I'm reading it. I love it. I think the movies did a really good job with their adaptation. The best lines - like Captain Keene's epic Shaming of Simpson - are lifted straight from the book. (Except for Archie's lines, of course, which are much better than their non-Archie book versions.) Horatio is as geeky, gangly, and over-dramatic as the boy we all love from fan fiction.
The funny thing is that, by this point, I've read so much Hornblower fan fiction that reading the original feels like reading another fanfic. "Ooh, more Justinian fic! I love it!" It gives those extra fanfic-y details, like the fact that Horatio (and Archie of course, since they're only six months apart as we all know) really were the youngest midshipmen in the berth - Hether and Cleveland were much older. It's just that the author inexplicably got some of the names wrong, and forgot to mention Archie. I'm sure he was really there.

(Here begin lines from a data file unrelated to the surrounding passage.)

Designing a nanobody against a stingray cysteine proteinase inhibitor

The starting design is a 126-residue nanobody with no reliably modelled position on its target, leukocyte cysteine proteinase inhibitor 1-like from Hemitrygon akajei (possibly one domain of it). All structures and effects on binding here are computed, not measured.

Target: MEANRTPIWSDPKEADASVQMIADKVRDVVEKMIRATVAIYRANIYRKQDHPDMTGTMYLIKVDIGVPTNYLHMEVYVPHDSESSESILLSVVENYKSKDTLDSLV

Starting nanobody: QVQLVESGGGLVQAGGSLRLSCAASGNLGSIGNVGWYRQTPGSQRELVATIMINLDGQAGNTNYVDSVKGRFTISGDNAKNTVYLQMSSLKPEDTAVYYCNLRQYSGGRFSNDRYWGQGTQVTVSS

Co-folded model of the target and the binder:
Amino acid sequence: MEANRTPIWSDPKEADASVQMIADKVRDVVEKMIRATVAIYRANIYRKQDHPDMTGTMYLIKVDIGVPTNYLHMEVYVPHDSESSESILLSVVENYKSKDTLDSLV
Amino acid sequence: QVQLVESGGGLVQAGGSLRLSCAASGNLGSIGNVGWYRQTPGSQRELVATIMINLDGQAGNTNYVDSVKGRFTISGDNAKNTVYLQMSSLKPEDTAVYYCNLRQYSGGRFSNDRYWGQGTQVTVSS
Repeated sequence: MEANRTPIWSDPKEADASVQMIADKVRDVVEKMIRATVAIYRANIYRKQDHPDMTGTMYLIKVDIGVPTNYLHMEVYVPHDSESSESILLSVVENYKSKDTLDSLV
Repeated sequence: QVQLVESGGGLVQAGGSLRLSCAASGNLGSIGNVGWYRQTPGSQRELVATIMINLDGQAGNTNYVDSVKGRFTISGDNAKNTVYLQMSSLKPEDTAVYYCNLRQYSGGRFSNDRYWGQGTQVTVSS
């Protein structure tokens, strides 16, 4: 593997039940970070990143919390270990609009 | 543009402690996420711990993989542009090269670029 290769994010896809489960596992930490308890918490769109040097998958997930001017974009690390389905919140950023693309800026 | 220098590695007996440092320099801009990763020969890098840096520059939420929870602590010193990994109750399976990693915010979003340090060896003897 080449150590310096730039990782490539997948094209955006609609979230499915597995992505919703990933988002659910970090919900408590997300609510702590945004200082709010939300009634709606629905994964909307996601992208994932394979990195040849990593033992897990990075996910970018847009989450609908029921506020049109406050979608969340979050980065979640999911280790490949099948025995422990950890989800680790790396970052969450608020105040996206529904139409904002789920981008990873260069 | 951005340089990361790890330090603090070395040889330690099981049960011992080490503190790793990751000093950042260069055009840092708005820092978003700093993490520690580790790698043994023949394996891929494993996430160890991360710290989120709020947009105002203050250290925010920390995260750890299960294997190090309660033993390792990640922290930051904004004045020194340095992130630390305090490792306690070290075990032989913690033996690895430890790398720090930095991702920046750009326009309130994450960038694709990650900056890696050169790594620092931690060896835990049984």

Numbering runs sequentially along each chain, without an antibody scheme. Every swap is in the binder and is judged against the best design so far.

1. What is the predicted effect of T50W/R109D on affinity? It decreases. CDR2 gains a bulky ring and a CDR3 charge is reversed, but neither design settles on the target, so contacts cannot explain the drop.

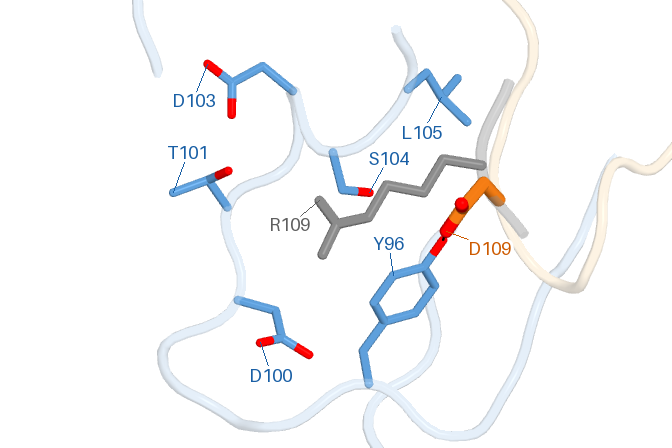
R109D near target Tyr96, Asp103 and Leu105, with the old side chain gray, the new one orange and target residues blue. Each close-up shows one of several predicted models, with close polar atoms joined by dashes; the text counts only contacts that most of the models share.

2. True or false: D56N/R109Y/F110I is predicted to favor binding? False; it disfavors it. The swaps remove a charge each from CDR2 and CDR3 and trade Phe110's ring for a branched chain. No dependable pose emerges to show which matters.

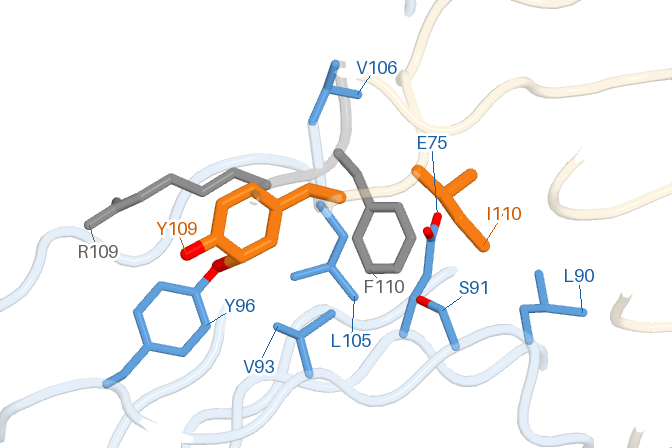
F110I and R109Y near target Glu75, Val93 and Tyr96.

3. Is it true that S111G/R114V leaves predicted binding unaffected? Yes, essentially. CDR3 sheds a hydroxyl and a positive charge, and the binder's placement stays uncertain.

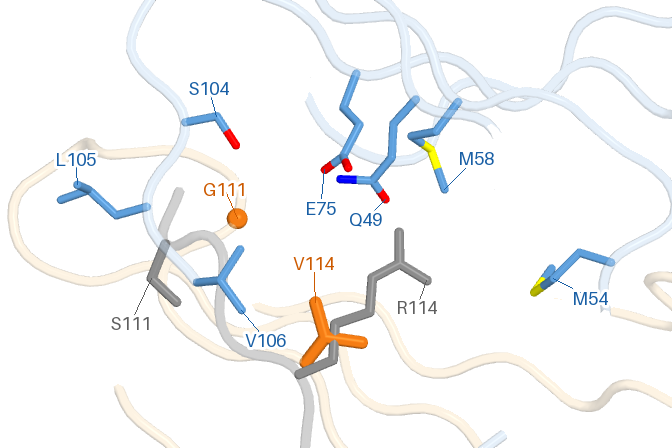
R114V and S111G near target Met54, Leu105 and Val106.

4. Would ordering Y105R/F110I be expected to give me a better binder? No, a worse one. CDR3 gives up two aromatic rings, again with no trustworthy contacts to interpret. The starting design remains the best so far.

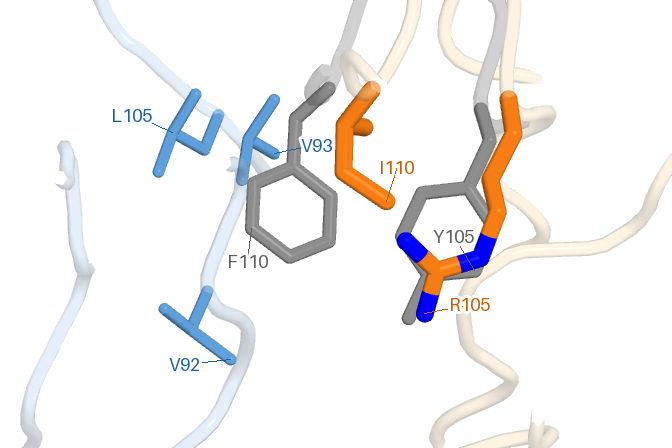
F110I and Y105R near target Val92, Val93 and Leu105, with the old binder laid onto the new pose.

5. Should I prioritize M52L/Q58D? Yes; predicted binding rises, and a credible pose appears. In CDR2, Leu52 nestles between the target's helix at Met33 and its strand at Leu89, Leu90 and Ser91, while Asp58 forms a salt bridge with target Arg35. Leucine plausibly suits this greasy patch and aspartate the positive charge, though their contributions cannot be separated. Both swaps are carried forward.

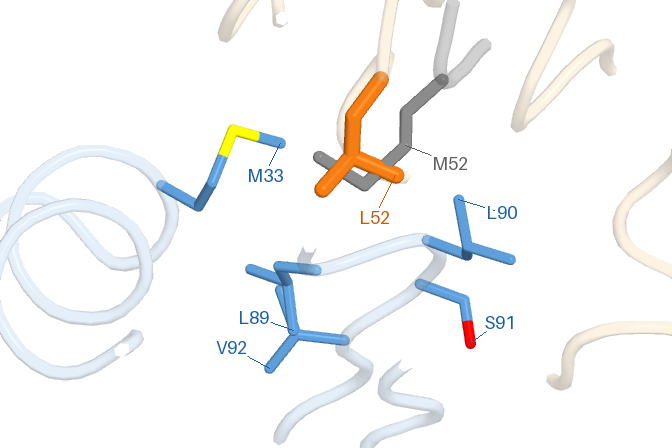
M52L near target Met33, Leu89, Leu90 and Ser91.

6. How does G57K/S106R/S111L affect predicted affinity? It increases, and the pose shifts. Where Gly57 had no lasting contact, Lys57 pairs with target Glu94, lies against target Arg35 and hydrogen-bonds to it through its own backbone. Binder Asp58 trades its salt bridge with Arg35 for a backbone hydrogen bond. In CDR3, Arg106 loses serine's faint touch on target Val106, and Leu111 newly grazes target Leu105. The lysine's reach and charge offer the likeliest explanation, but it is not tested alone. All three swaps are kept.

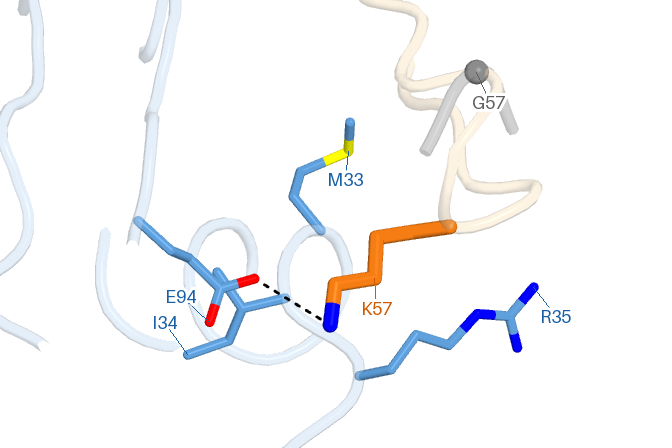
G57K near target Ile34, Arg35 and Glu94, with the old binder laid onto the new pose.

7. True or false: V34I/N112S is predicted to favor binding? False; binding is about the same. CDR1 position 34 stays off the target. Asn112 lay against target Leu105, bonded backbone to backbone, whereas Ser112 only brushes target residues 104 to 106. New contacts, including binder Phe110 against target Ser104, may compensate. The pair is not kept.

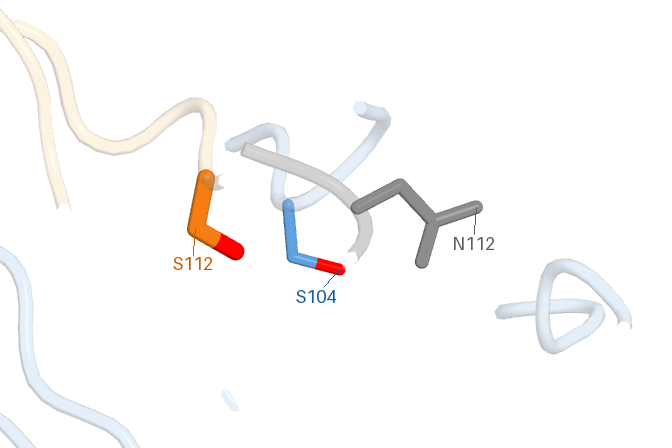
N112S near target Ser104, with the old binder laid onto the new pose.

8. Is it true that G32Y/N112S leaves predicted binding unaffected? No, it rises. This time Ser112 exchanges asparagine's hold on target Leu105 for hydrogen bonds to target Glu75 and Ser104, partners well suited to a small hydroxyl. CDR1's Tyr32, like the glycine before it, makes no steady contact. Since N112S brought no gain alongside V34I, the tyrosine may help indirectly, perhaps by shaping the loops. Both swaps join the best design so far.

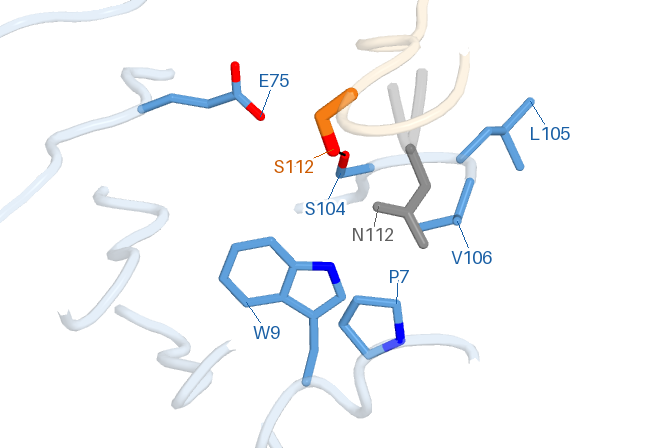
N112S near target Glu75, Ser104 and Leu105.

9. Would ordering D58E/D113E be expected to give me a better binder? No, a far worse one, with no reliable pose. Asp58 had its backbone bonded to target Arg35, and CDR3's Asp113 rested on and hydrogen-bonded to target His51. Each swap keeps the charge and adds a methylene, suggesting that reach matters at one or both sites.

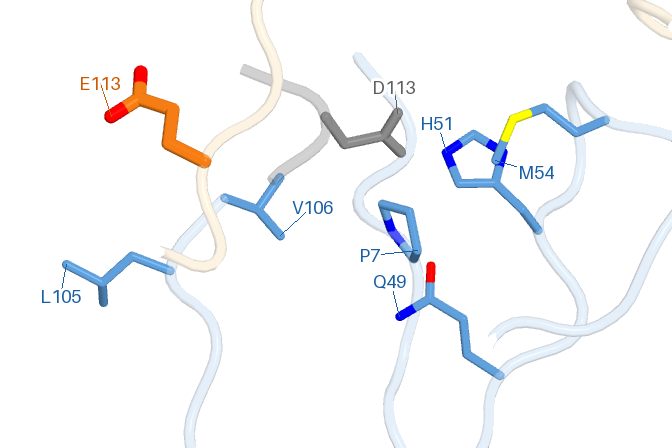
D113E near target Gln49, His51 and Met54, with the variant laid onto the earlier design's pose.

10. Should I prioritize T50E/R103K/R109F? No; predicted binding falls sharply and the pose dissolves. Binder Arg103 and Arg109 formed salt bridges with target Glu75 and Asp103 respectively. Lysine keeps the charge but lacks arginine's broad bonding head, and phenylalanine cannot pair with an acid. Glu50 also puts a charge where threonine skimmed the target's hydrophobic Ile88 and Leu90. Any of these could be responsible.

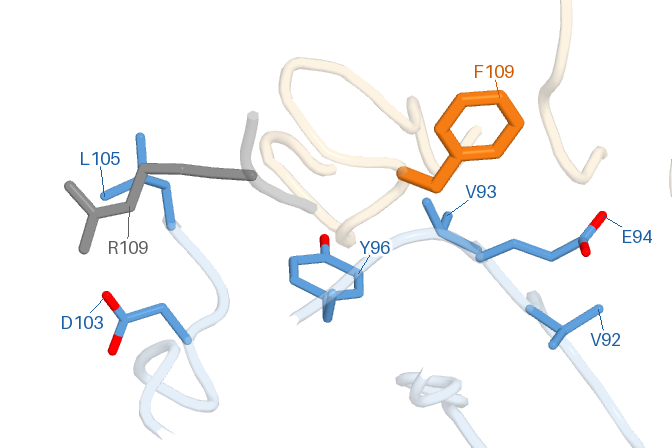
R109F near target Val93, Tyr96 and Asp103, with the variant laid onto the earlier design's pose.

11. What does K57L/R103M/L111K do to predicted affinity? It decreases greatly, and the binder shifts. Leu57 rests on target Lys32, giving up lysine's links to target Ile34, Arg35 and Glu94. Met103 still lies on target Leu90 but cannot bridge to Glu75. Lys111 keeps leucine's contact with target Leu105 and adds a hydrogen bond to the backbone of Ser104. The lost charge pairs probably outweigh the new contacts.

I do have to admit, though, that I don't think teenage Horatio would have been quite so wrapped in dramatic adolescent suicidal gloom if he'd had a certain smiling ball of sunshine by his side. If Archie were there, that kill-or-be-killed instinct would be better explained by the desire to protect Archie as well as himself.
lemurling explored this really well.
Anyway, I haven't read the series in at least two decades, so it's nice to go back to it!